→ **Your instructions**:
Each record should reappear exactly in your answer, minus any picture.

+++ Dataset excerpts

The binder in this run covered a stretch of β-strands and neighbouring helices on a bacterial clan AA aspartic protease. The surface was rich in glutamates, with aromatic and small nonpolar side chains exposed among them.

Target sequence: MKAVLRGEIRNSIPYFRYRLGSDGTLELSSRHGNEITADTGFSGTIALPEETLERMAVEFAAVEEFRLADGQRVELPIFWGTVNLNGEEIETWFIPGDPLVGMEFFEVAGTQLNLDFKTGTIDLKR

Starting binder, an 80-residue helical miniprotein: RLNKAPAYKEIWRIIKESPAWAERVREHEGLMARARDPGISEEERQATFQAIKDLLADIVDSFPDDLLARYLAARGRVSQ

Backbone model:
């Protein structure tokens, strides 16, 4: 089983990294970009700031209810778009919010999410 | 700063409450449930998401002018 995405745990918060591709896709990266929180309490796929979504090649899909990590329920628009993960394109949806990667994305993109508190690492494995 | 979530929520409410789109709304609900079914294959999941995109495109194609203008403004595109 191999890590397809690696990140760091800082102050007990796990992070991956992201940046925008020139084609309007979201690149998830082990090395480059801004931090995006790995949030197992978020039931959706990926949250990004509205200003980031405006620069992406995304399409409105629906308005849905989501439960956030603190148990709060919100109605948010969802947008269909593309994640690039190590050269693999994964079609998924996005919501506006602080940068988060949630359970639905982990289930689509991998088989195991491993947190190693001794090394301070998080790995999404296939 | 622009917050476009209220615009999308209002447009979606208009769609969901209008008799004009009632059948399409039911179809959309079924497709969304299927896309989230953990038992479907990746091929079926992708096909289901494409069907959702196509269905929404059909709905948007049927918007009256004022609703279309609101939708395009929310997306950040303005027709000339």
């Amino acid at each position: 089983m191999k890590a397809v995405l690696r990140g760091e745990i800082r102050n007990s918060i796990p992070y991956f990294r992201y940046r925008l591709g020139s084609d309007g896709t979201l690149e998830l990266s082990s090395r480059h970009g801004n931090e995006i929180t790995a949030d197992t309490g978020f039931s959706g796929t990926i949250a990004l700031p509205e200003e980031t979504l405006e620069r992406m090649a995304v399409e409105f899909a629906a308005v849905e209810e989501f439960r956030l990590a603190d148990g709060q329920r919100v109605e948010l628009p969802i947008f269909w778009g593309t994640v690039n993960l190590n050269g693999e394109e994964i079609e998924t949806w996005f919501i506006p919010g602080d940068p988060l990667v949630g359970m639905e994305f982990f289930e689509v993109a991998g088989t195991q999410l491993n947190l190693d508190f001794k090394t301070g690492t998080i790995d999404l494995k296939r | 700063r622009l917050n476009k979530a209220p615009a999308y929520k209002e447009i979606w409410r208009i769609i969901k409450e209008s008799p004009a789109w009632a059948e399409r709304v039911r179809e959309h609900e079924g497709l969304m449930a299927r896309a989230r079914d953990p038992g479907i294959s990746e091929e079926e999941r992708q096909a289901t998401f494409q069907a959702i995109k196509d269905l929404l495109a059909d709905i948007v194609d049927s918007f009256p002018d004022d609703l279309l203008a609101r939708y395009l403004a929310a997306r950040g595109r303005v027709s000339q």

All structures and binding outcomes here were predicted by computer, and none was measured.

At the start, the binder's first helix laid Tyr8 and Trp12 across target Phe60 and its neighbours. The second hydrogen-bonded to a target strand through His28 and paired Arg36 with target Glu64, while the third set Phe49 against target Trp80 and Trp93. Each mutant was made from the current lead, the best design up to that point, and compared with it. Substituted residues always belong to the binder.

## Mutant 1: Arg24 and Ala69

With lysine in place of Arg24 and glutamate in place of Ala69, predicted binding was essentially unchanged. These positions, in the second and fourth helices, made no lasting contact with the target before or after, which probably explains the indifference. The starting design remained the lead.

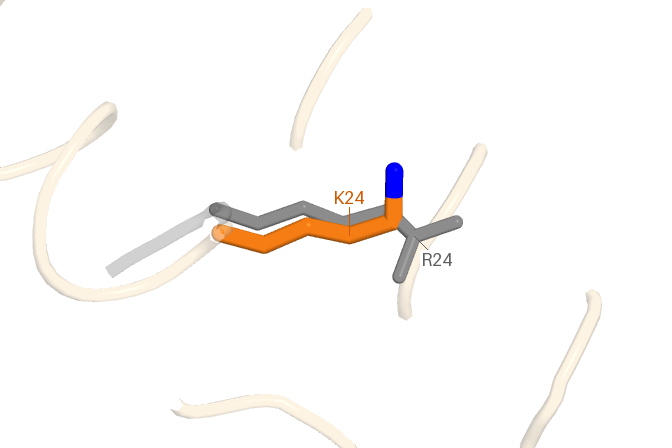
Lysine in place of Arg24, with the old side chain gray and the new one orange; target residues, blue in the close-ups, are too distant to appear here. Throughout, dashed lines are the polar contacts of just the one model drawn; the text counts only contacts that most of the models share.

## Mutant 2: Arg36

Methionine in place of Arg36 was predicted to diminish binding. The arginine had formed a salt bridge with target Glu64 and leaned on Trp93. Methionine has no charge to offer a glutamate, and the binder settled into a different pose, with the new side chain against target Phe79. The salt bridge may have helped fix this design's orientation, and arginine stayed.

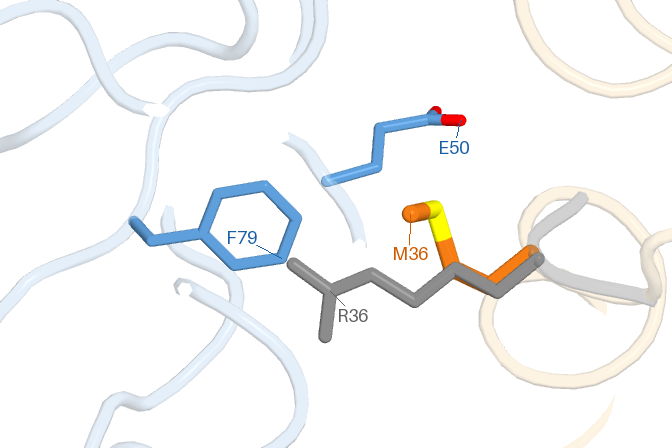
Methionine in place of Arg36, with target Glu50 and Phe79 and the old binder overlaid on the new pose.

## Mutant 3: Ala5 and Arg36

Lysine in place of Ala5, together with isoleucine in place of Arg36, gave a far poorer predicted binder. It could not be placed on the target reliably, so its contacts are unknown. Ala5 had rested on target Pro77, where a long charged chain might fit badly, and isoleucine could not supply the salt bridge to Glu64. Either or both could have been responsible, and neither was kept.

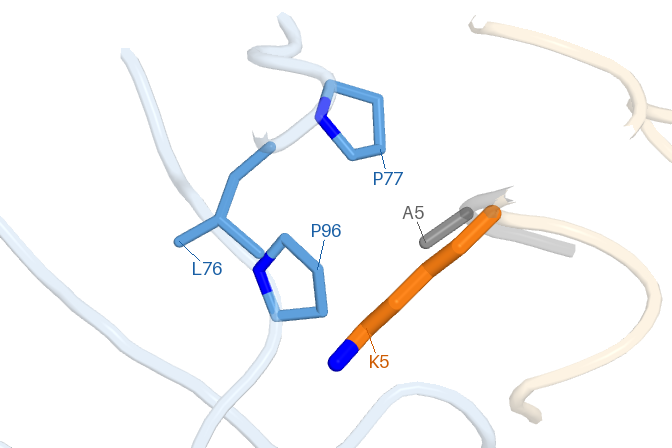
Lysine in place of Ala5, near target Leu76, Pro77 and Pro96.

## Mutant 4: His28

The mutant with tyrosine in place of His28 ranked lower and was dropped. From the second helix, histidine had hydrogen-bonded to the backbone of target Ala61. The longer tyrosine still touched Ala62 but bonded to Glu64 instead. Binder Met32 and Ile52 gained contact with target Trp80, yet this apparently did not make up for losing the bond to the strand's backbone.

++++++

→ **Task answer**:
The binder in this run covered a stretch of β-strands and neighbouring helices on a bacterial clan AA aspartic protease. The surface was rich in glutamates, with aromatic and small nonpolar side chains exposed among them.

Target sequence: MKAVLRGEIRNSIPYFRYRLGSDGTLELSSRHGNEITADTGFSGTIALPEETLERMAVEFAAVEEFRLADGQRVELPIFWGTVNLNGEEIETWFIPGDPLVGMEFFEVAGTQLNLDFKTGTIDLKR

Starting binder, an 80-residue helical miniprotein: RLNKAPAYKEIWRIIKESPAWAERVREHEGLMARARDPGISEEERQATFQAIKDLLADIVDSFPDDLLARYLAARGRVSQ

Backbone model:
């Protein structure tokens, strides 16, 4: 089983990294970009700031209810778009919010999410 | 700063409450449930998401002018 995405745990918060591709896709990266929180309490796929979504090649899909990590329920628009993960394109949806990667994305993109508190690492494995 | 979530929520409410789109709304609900079914294959999941995109495109194609203008403004595109 191999890590397809690696990140760091800082102050007990796990992070991956992201940046925008020139084609309007979201690149998830082990090395480059801004931090995006790995949030197992978020039931959706990926949250990004509205200003980031405006620069992406995304399409409105629906308005849905989501439960956030603190148990709060919100109605948010969802947008269909593309994640690039190590050269693999994964079609998924996005919501506006602080940068988060949630359970639905982990289930689509991998088989195991491993947190190693001794090394301070998080790995999404296939 | 622009917050476009209220615009999308209002447009979606208009769609969901209008008799004009009632059948399409039911179809959309079924497709969304299927896309989230953990038992479907990746091929079926992708096909289901494409069907959702196509269905929404059909709905948007049927918007009256004022609703279309609101939708395009929310997306950040303005027709000339």
């Amino acid at each position: 089983m191999k890590a397809v995405l690696r990140g760091e745990i800082r102050n007990s918060i796990p992070y991956f990294r992201y940046r925008l591709g020139s084609d309007g896709t979201l690149e998830l990266s082990s090395r480059h970009g801004n931090e995006i929180t790995a949030d197992t309490g978020f039931s959706g796929t990926i949250a990004l700031p509205e200003e980031t979504l405006e620069r992406m090649a995304v399409e409105f899909a629906a308005v849905e209810e989501f439960r956030l990590a603190d148990g709060q329920r919100v109605e948010l628009p969802i947008f269909w778009g593309t994640v690039n993960l190590n050269g693999e394109e994964i079609e998924t949806w996005f919501i506006p919010g602080d940068p988060l990667v949630g359970m639905e994305f982990f289930e689509v993109a991998g088989t195991q999410l491993n947190l190693d508190f001794k090394t301070g690492t998080i790995d999404l494995k296939r | 700063r622009l917050n476009k979530a209220p615009a999308y929520k209002e447009i979606w409410r208009i769609i969901k409450e209008s008799p004009a789109w009632a059948e399409r709304v039911r179809e959309h609900e079924g497709l969304m449930a299927r896309a989230r079914d953990p038992g479907i294959s990746e091929e079926e999941r992708q096909a289901t998401f494409q069907a959702i995109k196509d269905l929404l495109a059909d709905i948007v194609d049927s918007f009256p002018d004022d609703l279309l203008a609101r939708y395009l403004a929310a997306r950040g595109r303005v027709s000339q």

All structures and binding outcomes here were predicted by computer, and none was measured.

At the start, the binder's first helix laid Tyr8 and Trp12 across target Phe60 and its neighbours. The second hydrogen-bonded to a target strand through His28 and paired Arg36 with target Glu64, while the third set Phe49 against target Trp80 and Trp93. Each mutant was made from the current lead, the best design up to that point, and compared with it. Substituted residues always belong to the binder.

## Mutant 1: Arg24 and Ala69

With lysine in place of Arg24 and glutamate in place of Ala69, predicted binding was essentially unchanged. These positions, in the second and fourth helices, made no lasting contact with the target before or after, which probably explains the indifference. The starting design remained the lead.

Lysine in place of Arg24, with the old side chain gray and the new one orange; target residues, blue in the close-ups, are too distant to appear here. Throughout, dashed lines are the polar contacts of just the one model drawn; the text counts only contacts that most of the models share.

## Mutant 2: Arg36

Methionine in place of Arg36 was predicted to diminish binding. The arginine had formed a salt bridge with target Glu64 and leaned on Trp93. Methionine has no charge to offer a glutamate, and the binder settled into a different pose, with the new side chain against target Phe79. The salt bridge may have helped fix this design's orientation, and arginine stayed.

Methionine in place of Arg36, with target Glu50 and Phe79 and the old binder overlaid on the new pose.

## Mutant 3: Ala5 and Arg36

Lysine in place of Ala5, together with isoleucine in place of Arg36, gave a far poorer predicted binder. It could not be placed on the target reliably, so its contacts are unknown. Ala5 had rested on target Pro77, where a long charged chain might fit badly, and isoleucine could not supply the salt bridge to Glu64. Either or both could have been responsible, and neither was kept.

Lysine in place of Ala5, near target Leu76, Pro77 and Pro96.

## Mutant 4: His28

The mutant with tyrosine in place of His28 ranked lower and was dropped. From the second helix, histidine had hydrogen-bonded to the backbone of target Ala61. The longer tyrosine still touched Ala62 but bonded to Glu64 instead. Binder Met32 and Ile52 gained contact with target Trp80, yet this apparently did not make up for losing the bond to the strand's backbone.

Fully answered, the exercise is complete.